Re: [xml] confusing xpath performance characteristics




Stefan Behnel, 09.11.2009 09:57:
It's the last operation, merging and sorting large sets of results, that
makes this extremely slow - it takes 92% of the evaluation time in my tests
(using libxml2 2.7.5). It's much faster to traverse the document in a
single step, and just select single attributes from it, that can quickly be
appended to the node set.

I imagine that this step could actually be optimised away in many cases
(like the case above, where results are guaranteed to be found in doc
order), so I guess it's just in there to avoid too much special casing. But
it seriously kills the performance here.

Would it be ok to add a new "int isInDocumentOrder" field to the xmlNodeSet
struct that would be true for node sets that are known to be in document order?

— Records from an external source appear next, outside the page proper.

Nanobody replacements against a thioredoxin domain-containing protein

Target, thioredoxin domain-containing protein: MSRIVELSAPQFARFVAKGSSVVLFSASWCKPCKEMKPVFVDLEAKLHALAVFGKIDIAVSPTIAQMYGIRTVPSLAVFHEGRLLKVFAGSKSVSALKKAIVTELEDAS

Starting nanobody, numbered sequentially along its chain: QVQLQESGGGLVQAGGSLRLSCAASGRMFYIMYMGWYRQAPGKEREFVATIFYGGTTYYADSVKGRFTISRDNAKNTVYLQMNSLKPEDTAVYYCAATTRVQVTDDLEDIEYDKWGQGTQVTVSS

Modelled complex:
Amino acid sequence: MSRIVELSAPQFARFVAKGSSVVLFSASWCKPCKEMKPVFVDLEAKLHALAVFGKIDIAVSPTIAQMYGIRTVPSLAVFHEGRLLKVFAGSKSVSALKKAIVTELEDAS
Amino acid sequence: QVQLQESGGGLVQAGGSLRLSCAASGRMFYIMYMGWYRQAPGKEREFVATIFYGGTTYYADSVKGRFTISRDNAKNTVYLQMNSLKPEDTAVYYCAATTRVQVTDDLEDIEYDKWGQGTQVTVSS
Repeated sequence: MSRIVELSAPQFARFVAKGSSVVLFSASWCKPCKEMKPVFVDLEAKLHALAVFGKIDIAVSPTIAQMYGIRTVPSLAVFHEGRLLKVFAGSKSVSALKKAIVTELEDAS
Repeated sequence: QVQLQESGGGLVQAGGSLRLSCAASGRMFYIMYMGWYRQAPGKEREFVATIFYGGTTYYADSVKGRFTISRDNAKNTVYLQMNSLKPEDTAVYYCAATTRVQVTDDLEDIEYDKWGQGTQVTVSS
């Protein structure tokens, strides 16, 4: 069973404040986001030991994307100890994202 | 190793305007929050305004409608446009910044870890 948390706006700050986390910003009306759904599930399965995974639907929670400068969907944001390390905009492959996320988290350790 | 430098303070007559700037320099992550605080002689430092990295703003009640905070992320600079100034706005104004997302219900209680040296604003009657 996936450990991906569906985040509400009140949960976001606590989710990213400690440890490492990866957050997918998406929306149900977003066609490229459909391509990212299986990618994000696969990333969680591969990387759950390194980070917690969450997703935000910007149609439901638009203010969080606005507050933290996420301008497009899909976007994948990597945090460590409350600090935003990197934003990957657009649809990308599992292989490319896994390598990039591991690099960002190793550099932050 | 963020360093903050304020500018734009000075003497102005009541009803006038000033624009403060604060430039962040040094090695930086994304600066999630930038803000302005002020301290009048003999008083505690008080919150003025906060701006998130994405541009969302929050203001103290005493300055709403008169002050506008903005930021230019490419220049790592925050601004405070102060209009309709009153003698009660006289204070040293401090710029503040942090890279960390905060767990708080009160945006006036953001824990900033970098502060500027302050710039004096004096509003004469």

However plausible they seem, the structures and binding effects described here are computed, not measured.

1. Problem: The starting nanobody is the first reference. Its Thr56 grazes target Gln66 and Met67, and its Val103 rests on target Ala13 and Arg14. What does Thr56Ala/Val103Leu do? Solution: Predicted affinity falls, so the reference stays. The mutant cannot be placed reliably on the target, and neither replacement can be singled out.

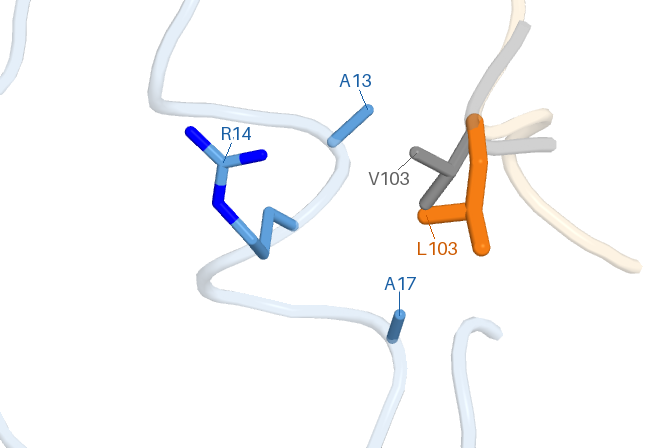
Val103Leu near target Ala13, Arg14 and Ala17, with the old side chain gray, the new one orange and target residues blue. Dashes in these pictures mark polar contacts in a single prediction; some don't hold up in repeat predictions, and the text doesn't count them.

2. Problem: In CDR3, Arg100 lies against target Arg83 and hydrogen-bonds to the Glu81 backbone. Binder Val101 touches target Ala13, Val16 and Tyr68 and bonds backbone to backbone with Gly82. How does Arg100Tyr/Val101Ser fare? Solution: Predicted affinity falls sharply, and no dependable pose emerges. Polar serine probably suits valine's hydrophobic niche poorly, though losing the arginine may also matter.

That would make it easy to skip the sorting step in all cases where
building the node set follows document order anyway. Given that node
comparison is horribly expensive (more than 90% of the sort time in my
tests), I think it's absolutely worth avoiding the sorting step whenever
possible.

Also, for sorted node sets, xmlXPathNodeSetAdd() could compare the new node
to the last node in the node-set and clear the flag if the new node breaks
the document order. That way, only N-1 comparisons would be required for a
sorted set of N nodes, instead of something like O(N^2) currently.